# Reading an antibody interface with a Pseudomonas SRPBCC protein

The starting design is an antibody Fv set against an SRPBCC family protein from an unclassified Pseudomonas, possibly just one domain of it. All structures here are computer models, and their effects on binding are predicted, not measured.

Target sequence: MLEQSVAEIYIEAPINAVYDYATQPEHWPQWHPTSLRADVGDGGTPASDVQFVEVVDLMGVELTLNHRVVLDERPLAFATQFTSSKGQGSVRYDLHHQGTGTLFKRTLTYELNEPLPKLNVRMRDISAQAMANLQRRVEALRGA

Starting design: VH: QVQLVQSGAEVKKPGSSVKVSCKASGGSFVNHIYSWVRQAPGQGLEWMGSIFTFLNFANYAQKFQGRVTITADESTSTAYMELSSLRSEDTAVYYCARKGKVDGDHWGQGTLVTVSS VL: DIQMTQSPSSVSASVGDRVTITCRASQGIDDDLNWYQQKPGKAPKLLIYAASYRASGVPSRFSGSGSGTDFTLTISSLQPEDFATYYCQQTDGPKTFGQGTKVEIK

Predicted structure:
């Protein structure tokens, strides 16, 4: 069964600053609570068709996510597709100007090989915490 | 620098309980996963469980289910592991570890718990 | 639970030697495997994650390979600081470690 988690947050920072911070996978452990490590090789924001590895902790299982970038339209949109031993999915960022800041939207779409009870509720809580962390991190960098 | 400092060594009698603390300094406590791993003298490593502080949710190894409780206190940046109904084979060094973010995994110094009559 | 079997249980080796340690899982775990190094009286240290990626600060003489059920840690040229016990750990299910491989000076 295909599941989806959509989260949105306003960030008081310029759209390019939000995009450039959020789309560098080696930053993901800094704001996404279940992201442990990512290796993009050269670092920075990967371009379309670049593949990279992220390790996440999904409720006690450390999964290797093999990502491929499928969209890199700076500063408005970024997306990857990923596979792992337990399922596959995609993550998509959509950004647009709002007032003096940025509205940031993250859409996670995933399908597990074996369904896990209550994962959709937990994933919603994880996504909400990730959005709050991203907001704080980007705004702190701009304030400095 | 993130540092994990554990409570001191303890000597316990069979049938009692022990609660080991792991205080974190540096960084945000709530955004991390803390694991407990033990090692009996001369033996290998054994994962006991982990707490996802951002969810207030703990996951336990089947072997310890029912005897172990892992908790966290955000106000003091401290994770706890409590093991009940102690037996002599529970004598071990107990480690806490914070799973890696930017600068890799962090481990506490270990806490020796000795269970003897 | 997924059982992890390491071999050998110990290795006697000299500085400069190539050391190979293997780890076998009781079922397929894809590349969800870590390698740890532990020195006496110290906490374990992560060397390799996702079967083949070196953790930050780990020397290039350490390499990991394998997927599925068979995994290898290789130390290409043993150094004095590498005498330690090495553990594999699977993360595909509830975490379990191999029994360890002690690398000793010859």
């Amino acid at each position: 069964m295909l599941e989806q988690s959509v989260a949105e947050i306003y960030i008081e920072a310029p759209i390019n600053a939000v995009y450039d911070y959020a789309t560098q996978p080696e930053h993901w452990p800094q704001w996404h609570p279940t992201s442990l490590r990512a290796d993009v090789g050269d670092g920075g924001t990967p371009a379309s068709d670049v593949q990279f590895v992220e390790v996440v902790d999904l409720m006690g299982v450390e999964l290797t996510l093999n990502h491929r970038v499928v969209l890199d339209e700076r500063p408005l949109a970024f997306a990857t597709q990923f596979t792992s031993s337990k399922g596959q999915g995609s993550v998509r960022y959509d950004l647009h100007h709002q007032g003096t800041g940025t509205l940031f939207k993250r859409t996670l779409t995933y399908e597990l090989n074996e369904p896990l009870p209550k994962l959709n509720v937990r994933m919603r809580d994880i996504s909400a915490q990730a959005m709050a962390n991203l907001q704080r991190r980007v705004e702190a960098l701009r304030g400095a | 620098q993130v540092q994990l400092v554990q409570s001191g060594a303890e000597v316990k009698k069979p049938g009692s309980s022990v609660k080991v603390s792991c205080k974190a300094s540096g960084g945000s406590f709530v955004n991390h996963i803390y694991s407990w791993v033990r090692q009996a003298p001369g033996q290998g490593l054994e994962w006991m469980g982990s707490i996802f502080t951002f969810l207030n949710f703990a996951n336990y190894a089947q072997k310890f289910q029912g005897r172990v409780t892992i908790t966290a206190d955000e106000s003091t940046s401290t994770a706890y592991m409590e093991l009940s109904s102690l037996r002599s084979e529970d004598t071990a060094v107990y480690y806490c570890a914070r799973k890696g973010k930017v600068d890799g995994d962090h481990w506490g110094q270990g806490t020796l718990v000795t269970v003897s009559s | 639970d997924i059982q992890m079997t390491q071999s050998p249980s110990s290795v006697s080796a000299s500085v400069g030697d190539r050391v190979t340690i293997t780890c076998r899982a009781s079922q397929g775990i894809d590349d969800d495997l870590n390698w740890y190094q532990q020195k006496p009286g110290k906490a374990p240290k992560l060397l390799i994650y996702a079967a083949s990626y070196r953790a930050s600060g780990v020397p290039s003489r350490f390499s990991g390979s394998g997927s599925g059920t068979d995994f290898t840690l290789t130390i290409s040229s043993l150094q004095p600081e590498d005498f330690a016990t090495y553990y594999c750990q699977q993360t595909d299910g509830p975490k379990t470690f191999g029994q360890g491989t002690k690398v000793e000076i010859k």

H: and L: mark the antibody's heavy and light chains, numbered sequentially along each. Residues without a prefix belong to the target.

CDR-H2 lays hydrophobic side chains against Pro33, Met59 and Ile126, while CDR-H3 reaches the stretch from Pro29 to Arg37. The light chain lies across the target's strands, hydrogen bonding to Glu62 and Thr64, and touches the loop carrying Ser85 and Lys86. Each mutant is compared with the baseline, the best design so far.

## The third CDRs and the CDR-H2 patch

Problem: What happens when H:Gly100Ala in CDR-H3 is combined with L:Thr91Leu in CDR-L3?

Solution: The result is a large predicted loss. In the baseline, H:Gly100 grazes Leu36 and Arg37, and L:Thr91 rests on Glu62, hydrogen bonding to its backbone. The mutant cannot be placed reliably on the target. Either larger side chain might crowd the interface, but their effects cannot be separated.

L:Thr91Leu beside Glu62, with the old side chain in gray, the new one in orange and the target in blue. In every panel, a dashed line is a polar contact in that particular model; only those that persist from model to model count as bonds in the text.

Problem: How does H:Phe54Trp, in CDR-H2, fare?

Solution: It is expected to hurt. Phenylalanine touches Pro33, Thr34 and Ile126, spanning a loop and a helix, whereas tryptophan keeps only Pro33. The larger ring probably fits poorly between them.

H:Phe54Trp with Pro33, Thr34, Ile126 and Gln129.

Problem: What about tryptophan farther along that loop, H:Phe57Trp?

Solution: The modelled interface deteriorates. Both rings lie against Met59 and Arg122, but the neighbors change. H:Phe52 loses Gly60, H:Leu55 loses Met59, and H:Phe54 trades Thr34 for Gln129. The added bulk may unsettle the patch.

### WORK INSTRUCTION
Would you restate the whole listing word for word?

### YOUR SOLUTION
# Reading an antibody interface with a Pseudomonas SRPBCC protein

The starting design is an antibody Fv set against an SRPBCC family protein from an unclassified Pseudomonas, possibly just one domain of it. All structures here are computer models, and their effects on binding are predicted, not measured.

Target sequence: MLEQSVAEIYIEAPINAVYDYATQPEHWPQWHPTSLRADVGDGGTPASDVQFVEVVDLMGVELTLNHRVVLDERPLAFATQFTSSKGQGSVRYDLHHQGTGTLFKRTLTYELNEPLPKLNVRMRDISAQAMANLQRRVEALRGA

Starting design: VH: QVQLVQSGAEVKKPGSSVKVSCKASGGSFVNHIYSWVRQAPGQGLEWMGSIFTFLNFANYAQKFQGRVTITADESTSTAYMELSSLRSEDTAVYYCARKGKVDGDHWGQGTLVTVSS VL: DIQMTQSPSSVSASVGDRVTITCRASQGIDDDLNWYQQKPGKAPKLLIYAASYRASGVPSRFSGSGSGTDFTLTISSLQPEDFATYYCQQTDGPKTFGQGTKVEIK

Predicted structure:
């Protein structure tokens, strides 16, 4: 069964600053609570068709996510597709100007090989915490 | 620098309980996963469980289910592991570890718990 | 639970030697495997994650390979600081470690 988690947050920072911070996978452990490590090789924001590895902790299982970038339209949109031993999915960022800041939207779409009870509720809580962390991190960098 | 400092060594009698603390300094406590791993003298490593502080949710190894409780206190940046109904084979060094973010995994110094009559 | 079997249980080796340690899982775990190094009286240290990626600060003489059920840690040229016990750990299910491989000076 295909599941989806959509989260949105306003960030008081310029759209390019939000995009450039959020789309560098080696930053993901800094704001996404279940992201442990990512290796993009050269670092920075990967371009379309670049593949990279992220390790996440999904409720006690450390999964290797093999990502491929499928969209890199700076500063408005970024997306990857990923596979792992337990399922596959995609993550998509959509950004647009709002007032003096940025509205940031993250859409996670995933399908597990074996369904896990209550994962959709937990994933919603994880996504909400990730959005709050991203907001704080980007705004702190701009304030400095 | 993130540092994990554990409570001191303890000597316990069979049938009692022990609660080991792991205080974190540096960084945000709530955004991390803390694991407990033990090692009996001369033996290998054994994962006991982990707490996802951002969810207030703990996951336990089947072997310890029912005897172990892992908790966290955000106000003091401290994770706890409590093991009940102690037996002599529970004598071990107990480690806490914070799973890696930017600068890799962090481990506490270990806490020796000795269970003897 | 997924059982992890390491071999050998110990290795006697000299500085400069190539050391190979293997780890076998009781079922397929894809590349969800870590390698740890532990020195006496110290906490374990992560060397390799996702079967083949070196953790930050780990020397290039350490390499990991394998997927599925068979995994290898290789130390290409043993150094004095590498005498330690090495553990594999699977993360595909509830975490379990191999029994360890002690690398000793010859």
């Amino acid at each position: 069964m295909l599941e989806q988690s959509v989260a949105e947050i306003y960030i008081e920072a310029p759209i390019n600053a939000v995009y450039d911070y959020a789309t560098q996978p080696e930053h993901w452990p800094q704001w996404h609570p279940t992201s442990l490590r990512a290796d993009v090789g050269d670092g920075g924001t990967p371009a379309s068709d670049v593949q990279f590895v992220e390790v996440v902790d999904l409720m006690g299982v450390e999964l290797t996510l093999n990502h491929r970038v499928v969209l890199d339209e700076r500063p408005l949109a970024f997306a990857t597709q990923f596979t792992s031993s337990k399922g596959q999915g995609s993550v998509r960022y959509d950004l647009h100007h709002q007032g003096t800041g940025t509205l940031f939207k993250r859409t996670l779409t995933y399908e597990l090989n074996e369904p896990l009870p209550k994962l959709n509720v937990r994933m919603r809580d994880i996504s909400a915490q990730a959005m709050a962390n991203l907001q704080r991190r980007v705004e702190a960098l701009r304030g400095a | 620098q993130v540092q994990l400092v554990q409570s001191g060594a303890e000597v316990k009698k069979p049938g009692s309980s022990v609660k080991v603390s792991c205080k974190a300094s540096g960084g945000s406590f709530v955004n991390h996963i803390y694991s407990w791993v033990r090692q009996a003298p001369g033996q290998g490593l054994e994962w006991m469980g982990s707490i996802f502080t951002f969810l207030n949710f703990a996951n336990y190894a089947q072997k310890f289910q029912g005897r172990v409780t892992i908790t966290a206190d955000e106000s003091t940046s401290t994770a706890y592991m409590e093991l009940s109904s102690l037996r002599s084979e529970d004598t071990a060094v107990y480690y806490c570890a914070r799973k890696g973010k930017v600068d890799g995994d962090h481990w506490g110094q270990g806490t020796l718990v000795t269970v003897s009559s | 639970d997924i059982q992890m079997t390491q071999s050998p249980s110990s290795v006697s080796a000299s500085v400069g030697d190539r050391v190979t340690i293997t780890c076998r899982a009781s079922q397929g775990i894809d590349d969800d495997l870590n390698w740890y190094q532990q020195k006496p009286g110290k906490a374990p240290k992560l060397l390799i994650y996702a079967a083949s990626y070196r953790a930050s600060g780990v020397p290039s003489r350490f390499s990991g390979s394998g997927s599925g059920t068979d995994f290898t840690l290789t130390i290409s040229s043993l150094q004095p600081e590498d005498f330690a016990t090495y553990y594999c750990q699977q993360t595909d299910g509830p975490k379990t470690f191999g029994q360890g491989t002690k690398v000793e000076i010859k």

H: and L: mark the antibody's heavy and light chains, numbered sequentially along each. Residues without a prefix belong to the target.

CDR-H2 lays hydrophobic side chains against Pro33, Met59 and Ile126, while CDR-H3 reaches the stretch from Pro29 to Arg37. The light chain lies across the target's strands, hydrogen bonding to Glu62 and Thr64, and touches the loop carrying Ser85 and Lys86. Each mutant is compared with the baseline, the best design so far.

## The third CDRs and the CDR-H2 patch

Problem: What happens when H:Gly100Ala in CDR-H3 is combined with L:Thr91Leu in CDR-L3?

Solution: The result is a large predicted loss. In the baseline, H:Gly100 grazes Leu36 and Arg37, and L:Thr91 rests on Glu62, hydrogen bonding to its backbone. The mutant cannot be placed reliably on the target. Either larger side chain might crowd the interface, but their effects cannot be separated.

L:Thr91Leu beside Glu62, with the old side chain in gray, the new one in orange and the target in blue. In every panel, a dashed line is a polar contact in that particular model; only those that persist from model to model count as bonds in the text.

Problem: How does H:Phe54Trp, in CDR-H2, fare?

Solution: It is expected to hurt. Phenylalanine touches Pro33, Thr34 and Ile126, spanning a loop and a helix, whereas tryptophan keeps only Pro33. The larger ring probably fits poorly between them.

H:Phe54Trp with Pro33, Thr34, Ile126 and Gln129.

Problem: What about tryptophan farther along that loop, H:Phe57Trp?

Solution: The modelled interface deteriorates. Both rings lie against Met59 and Arg122, but the neighbors change. H:Phe52 loses Gly60, H:Leu55 loses Met59, and H:Phe54 trades Thr34 for Gln129. The added bulk may unsettle the patch.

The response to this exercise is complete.